公 法 评 论 惟愿公平如大水滚滚,使公义如江河滔滔
et revelabitur quasi aqua iudicium et iustitia quasi torrens fortis

 宪政论衡 

为什么是政府?为什么不是政府?

  Irwin L. Morris著

  宋华琳译

  凯斯·R·孙斯坦:《自由市场与社会正义》,金朝武、胡爱平、乔聪启译,中国政法大学出版社2001年版。

  再没有比政府不可缺少这件事情更加明确的了;同样不可否认的,无论政府何时组成和怎样组成,人民为了授予它必要的权力,必须把某些自然权利转让给它。(联邦党人文集第2篇)

  除了激烈的无政府主义者之外,没有人会对杰伊的主张持异议。没有政府,我们知道的这个世界就不复存在。为了实现好政府的收益,我们必须出让自己的“自然权利”。中心问题在于“作为公众,我们如何界定个人权利和政府权力之间的均衡?”尽管对“理想”政府的找寻,几乎一定是一场无止境的探险,我们负有责任来选择我们想要的政府类型。所以我们要试图回答两个问题:(1)政府应该做什么?(2)政府不该做什么?

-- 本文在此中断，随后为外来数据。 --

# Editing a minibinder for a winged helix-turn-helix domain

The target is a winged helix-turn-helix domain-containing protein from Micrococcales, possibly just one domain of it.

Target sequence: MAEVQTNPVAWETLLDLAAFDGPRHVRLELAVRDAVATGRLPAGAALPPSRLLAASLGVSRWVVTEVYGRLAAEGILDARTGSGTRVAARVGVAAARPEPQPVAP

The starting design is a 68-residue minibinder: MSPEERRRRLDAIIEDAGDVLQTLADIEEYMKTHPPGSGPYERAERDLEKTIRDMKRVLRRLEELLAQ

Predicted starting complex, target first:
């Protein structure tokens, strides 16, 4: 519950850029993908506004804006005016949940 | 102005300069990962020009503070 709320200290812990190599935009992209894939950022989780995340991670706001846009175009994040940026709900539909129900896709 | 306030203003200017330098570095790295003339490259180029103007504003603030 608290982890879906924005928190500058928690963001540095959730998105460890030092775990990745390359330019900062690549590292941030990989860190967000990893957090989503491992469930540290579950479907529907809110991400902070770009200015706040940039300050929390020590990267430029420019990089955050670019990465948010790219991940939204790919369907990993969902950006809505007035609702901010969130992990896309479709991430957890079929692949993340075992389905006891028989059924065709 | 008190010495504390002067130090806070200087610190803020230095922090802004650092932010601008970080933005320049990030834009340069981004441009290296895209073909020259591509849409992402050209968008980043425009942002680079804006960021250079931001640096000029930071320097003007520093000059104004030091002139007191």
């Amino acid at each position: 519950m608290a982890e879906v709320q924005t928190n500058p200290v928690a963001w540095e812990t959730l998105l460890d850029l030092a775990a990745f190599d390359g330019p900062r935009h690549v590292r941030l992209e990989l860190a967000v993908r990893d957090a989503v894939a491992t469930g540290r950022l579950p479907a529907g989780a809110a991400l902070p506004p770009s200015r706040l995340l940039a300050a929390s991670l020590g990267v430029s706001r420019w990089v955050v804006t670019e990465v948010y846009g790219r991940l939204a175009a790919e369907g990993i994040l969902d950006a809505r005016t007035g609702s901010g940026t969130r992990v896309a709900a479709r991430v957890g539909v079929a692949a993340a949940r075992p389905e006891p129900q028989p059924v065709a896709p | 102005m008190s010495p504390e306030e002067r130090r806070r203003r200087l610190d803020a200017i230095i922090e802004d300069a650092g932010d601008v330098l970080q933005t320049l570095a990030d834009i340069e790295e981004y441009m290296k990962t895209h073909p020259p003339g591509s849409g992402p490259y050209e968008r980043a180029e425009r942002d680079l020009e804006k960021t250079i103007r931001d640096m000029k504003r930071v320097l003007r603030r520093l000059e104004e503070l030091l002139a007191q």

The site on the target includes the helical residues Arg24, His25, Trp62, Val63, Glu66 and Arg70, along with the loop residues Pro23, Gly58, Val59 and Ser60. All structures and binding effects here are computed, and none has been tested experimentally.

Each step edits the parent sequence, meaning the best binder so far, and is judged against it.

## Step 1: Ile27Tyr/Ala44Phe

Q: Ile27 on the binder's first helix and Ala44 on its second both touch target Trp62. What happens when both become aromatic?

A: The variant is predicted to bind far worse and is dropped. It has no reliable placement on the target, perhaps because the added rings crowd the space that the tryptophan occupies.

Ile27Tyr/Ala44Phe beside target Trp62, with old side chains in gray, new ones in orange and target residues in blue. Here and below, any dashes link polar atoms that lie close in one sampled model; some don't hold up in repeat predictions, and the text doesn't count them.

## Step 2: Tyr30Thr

  这些问题与《自由市场和社会正义》这部著作又有怎样的关联呢?如果仅从书名看,似乎没什么关联。但这是一本与众不同的书,作为对此前发表论文的结集,这本书和自由市场或社会正义的关联度都不大。首先这本书并非关于“自由市场”。如森斯坦所指出的,市场不是“自由的”。同时森斯坦从未明确为“社会正义”下过定义,甚至在本书索引中都找不到该词。尽管如此,很显然可以看出作者主要关注的还是政府的作用,以及“好”政府中默示的威权。如森斯坦所指出的,“实际的问题是在不同的语境下,怎样的规制(要强调包括那些使得市场成为可能的规制)能促进人类的福祉。”在他对这个问题的论述中,森斯坦对半个世纪以来对市场失灵和福利经济学的研究予以回顾,并力图界定政府职权的适宜范围,其范围限于“自由”市场失败的情况。考虑到与此前诸多著述的关联,必须要以理解以往文献的前提,去理解本书。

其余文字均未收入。